Saturday, August 28, 2010

Mahatma Gandhi was pro-life. VERY pro-life

Except for the absence of a theology of the body, you'd think you were reading Pope Paul VI.

With a remarkable degree of foresight, Gandhi was willing to take the contraceptive mentality to its natural conclusion on another issue as well:

If mutual consent makes a sexual act moral, whether within marriage or without, and, by parity of reasoning, even between members of the same sex, the whole basis of sexual morality is gone and nothing but misery and defect awaits the youth of the country. It is futile to hope that the use of contraceptives will be restricted to the mere regulation of progeny. There is hope for a decent life only so long as the sexual act is definitely related to the conception of precious life. This rules out of court perverted sexuality and, to a lesser degree, promiscuity. Divorce of the sexual act from its natural consequence must lead to hideous promiscuity and condonation, if not endorsement, of unnatural vice.
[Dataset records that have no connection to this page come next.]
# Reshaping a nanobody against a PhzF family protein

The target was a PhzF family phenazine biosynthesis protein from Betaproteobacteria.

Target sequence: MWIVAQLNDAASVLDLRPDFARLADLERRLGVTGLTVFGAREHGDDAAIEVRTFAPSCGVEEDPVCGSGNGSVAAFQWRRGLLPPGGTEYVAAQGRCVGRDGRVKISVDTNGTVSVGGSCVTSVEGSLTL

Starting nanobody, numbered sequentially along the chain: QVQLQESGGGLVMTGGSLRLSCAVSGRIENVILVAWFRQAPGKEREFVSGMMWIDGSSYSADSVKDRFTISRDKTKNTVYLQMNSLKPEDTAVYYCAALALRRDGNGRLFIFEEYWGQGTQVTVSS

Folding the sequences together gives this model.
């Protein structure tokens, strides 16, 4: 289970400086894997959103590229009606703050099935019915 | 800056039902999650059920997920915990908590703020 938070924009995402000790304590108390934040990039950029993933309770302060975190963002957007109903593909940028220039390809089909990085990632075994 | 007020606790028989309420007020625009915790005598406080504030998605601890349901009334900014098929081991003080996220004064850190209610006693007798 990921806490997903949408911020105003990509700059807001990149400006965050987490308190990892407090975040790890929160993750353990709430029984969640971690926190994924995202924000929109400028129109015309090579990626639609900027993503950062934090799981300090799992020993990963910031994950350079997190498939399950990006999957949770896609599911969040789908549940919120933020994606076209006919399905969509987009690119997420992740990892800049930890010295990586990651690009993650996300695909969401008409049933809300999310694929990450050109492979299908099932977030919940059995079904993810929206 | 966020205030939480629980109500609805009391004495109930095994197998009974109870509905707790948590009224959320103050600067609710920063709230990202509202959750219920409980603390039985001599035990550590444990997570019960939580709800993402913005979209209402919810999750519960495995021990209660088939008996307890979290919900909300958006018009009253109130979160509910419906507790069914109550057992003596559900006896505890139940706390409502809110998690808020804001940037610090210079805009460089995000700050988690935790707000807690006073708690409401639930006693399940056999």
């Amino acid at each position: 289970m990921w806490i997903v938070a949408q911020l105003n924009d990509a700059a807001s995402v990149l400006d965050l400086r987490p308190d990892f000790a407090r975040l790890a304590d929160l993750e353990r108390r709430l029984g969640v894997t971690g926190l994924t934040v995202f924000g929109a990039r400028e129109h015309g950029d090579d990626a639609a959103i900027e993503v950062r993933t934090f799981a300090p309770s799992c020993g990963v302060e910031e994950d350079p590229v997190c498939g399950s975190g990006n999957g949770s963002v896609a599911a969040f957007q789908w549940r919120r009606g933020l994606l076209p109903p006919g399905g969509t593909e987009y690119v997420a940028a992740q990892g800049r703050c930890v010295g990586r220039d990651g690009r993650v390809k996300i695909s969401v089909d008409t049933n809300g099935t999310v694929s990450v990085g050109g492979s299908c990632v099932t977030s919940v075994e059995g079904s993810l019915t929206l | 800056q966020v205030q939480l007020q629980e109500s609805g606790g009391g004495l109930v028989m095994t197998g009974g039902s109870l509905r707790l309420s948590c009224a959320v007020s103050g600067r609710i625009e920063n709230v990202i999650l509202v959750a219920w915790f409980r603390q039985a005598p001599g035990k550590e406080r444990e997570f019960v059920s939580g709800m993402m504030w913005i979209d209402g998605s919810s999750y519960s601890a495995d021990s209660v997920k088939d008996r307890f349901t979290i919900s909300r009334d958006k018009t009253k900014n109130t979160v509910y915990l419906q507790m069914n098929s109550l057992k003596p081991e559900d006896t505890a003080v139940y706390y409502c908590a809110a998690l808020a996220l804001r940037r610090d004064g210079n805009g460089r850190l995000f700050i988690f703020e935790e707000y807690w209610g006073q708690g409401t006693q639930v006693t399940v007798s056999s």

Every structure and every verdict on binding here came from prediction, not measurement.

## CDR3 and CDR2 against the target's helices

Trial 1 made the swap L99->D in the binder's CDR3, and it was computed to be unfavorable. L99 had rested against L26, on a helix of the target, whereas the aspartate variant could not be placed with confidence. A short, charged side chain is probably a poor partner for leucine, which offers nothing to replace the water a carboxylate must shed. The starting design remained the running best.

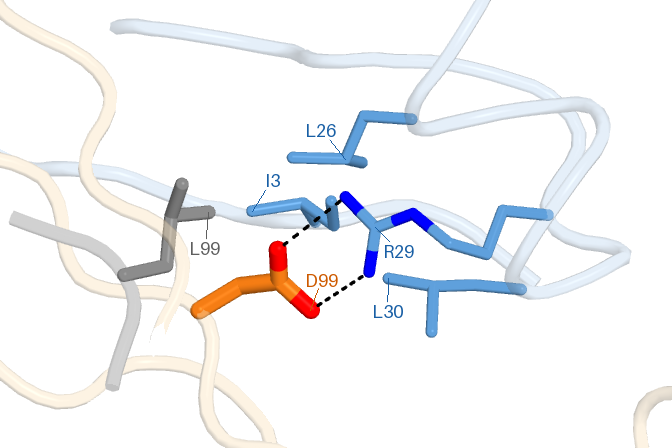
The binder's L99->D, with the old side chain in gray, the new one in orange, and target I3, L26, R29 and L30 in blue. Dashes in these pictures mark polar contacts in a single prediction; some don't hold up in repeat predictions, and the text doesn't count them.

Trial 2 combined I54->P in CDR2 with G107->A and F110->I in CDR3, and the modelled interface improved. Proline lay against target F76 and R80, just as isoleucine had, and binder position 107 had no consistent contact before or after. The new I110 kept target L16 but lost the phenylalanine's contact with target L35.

Gandhi repeatedly made the connection between the spread of artificial birth control and an increase in homosexual behavior, arguing that a sexual ethic based simply on the gratification of passions would make it "the rage among boys and girls to satisfy their urge among members of their own sex.: This was a radical prediction to make at the time, but Gandhi insisted on fundamentally equating sexual gratification, whether hetero- or homosexual, divorced from its procreative aspect.